Vzr. Rechtbank ’s-Hertogenbosch, 7 juli 2010, KG ZA 10-309, Maximum Security B.V. tegen Maximus Security B.V. (met dank aan Marie José Spit, Bousie)
Handelsnaamrecht. Gestelde handelsnaaminbreuk na overeenkomst om elkaars handelsnaam te respecteren en daarover niet te procederen. Anders dan de voorzieningenrechter, oordeelt het hof dat de bepalingen van de Handelsnaamwet niet in de weg staan aan een dergelijke afspraak. Nu voorshands geen sprake lijkt van een rechtsgeldige ontbinding van de overeenkomst, zijn partijen gehouden aan hun afspraak. Geen 1019h kostenveroordeling: “Gelet op het feit dat het hof niet toekomt aan een beoordeling van de rechten van partijen met betrekking tot de handelsnaam is er geen reden voor toepassing van de bijzondere regels inzake kostenveroordeling bedoeld in artikel 1019h Rv.”
"Aan de vraag of Maximum Security jegens Maximus Security een verbod kan vorderen tot het voeren van haar naam gaat vooraf de vraag of Maximum Security deze vordering kan instellen gelet op de tussen partijen gesloten co-existentieovereenkomst.
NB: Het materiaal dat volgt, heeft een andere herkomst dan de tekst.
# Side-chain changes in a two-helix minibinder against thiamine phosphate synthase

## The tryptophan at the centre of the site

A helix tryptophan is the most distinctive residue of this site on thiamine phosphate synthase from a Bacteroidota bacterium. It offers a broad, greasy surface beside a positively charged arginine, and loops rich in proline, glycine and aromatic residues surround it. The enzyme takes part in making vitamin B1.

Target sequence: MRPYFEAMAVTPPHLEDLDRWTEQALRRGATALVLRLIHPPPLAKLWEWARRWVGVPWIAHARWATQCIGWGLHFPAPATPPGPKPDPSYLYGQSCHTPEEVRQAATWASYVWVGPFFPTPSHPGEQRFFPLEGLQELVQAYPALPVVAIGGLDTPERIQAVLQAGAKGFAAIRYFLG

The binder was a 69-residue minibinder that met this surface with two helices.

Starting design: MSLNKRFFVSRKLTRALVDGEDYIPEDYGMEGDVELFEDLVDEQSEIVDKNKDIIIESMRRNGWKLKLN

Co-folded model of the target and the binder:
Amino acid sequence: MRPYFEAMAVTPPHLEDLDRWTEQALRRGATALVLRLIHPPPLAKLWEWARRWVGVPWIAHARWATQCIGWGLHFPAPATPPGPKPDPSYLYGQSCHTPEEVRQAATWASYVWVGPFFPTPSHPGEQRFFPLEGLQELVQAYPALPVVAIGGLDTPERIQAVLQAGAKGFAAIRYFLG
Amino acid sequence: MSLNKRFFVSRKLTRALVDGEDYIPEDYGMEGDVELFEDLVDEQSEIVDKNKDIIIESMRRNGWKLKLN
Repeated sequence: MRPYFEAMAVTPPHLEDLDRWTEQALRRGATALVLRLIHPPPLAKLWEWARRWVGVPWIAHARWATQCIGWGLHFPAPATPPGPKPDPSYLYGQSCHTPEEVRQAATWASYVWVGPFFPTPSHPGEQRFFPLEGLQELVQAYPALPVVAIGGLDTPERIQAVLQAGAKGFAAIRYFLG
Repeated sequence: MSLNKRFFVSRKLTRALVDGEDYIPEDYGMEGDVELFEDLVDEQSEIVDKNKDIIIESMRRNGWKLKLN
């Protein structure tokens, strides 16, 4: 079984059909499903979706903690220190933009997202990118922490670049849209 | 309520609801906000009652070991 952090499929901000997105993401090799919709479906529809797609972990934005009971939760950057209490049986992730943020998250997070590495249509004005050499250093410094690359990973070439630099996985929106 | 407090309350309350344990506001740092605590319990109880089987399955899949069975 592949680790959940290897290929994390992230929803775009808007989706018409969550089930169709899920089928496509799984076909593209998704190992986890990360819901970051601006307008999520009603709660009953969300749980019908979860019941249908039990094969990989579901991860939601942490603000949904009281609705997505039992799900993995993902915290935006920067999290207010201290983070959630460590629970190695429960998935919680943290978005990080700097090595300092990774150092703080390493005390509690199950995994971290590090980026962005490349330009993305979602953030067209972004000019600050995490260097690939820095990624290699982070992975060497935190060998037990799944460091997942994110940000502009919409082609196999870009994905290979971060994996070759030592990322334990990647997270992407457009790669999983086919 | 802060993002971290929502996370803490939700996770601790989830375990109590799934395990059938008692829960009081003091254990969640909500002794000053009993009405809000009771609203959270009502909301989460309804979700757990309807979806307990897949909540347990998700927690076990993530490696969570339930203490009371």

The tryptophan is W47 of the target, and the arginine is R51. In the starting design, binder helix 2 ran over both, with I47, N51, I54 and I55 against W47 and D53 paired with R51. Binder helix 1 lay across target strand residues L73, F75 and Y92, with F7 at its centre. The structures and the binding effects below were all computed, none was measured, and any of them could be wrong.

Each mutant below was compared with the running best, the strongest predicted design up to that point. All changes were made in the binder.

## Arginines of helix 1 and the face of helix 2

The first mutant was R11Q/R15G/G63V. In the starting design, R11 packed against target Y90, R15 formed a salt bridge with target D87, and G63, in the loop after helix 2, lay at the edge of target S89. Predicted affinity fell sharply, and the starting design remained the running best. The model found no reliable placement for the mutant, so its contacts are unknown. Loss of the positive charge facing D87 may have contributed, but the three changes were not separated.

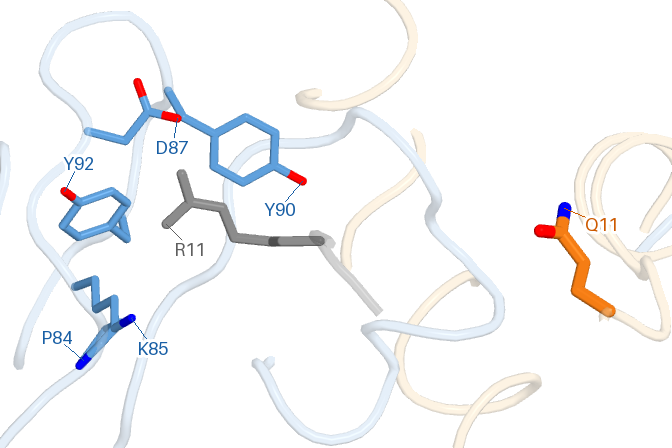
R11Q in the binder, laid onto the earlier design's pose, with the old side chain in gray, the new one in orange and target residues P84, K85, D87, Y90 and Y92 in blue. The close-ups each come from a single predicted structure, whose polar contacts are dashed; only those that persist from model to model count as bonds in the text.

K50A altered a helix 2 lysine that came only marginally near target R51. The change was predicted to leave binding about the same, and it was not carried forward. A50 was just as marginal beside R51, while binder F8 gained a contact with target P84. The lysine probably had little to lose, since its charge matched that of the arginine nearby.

Anders dan de voorzieningenrechter in rechtsoverweging 5.11 heeft geoordeeld staan de bepalingen van de Handelsnaamwet niet in de weg aan een afspraak tussen partijen dat zij elkaars handelsnaam zullen respecteren en wederzijds geen maatregelen zullen nemen om gebruik van die naam te verbieden of te beperken. Een rechthebbende op een handelsnaam waarmee die van een ander kan worden verward kan zijn recht zich tegen gebruik van die laatste handelsnaam te verzetten immers verwerken (HR 14 oktober 1994, NJ 1995, 173) en ook toestemming tot gebruik heeft tot gevolg dat eerstgenoemd bedrijf zich gelet op die toestemming niet langer tegen gebruik van de verwarrende handelsnaam kan verzetten. Dat derden-belanghebbenden zich ook tegen gebruik van verwarrende handelsnamen kunnen verzetten, en dat het Openbaar Ministerie op grond van artikel 7 Handelsnaamwet iemand kan vervolgen die een handelsnaam voert in strijd met die wet, doet daaraan niet af. Dergelijke procedures zijn thans immers niet aan de orde.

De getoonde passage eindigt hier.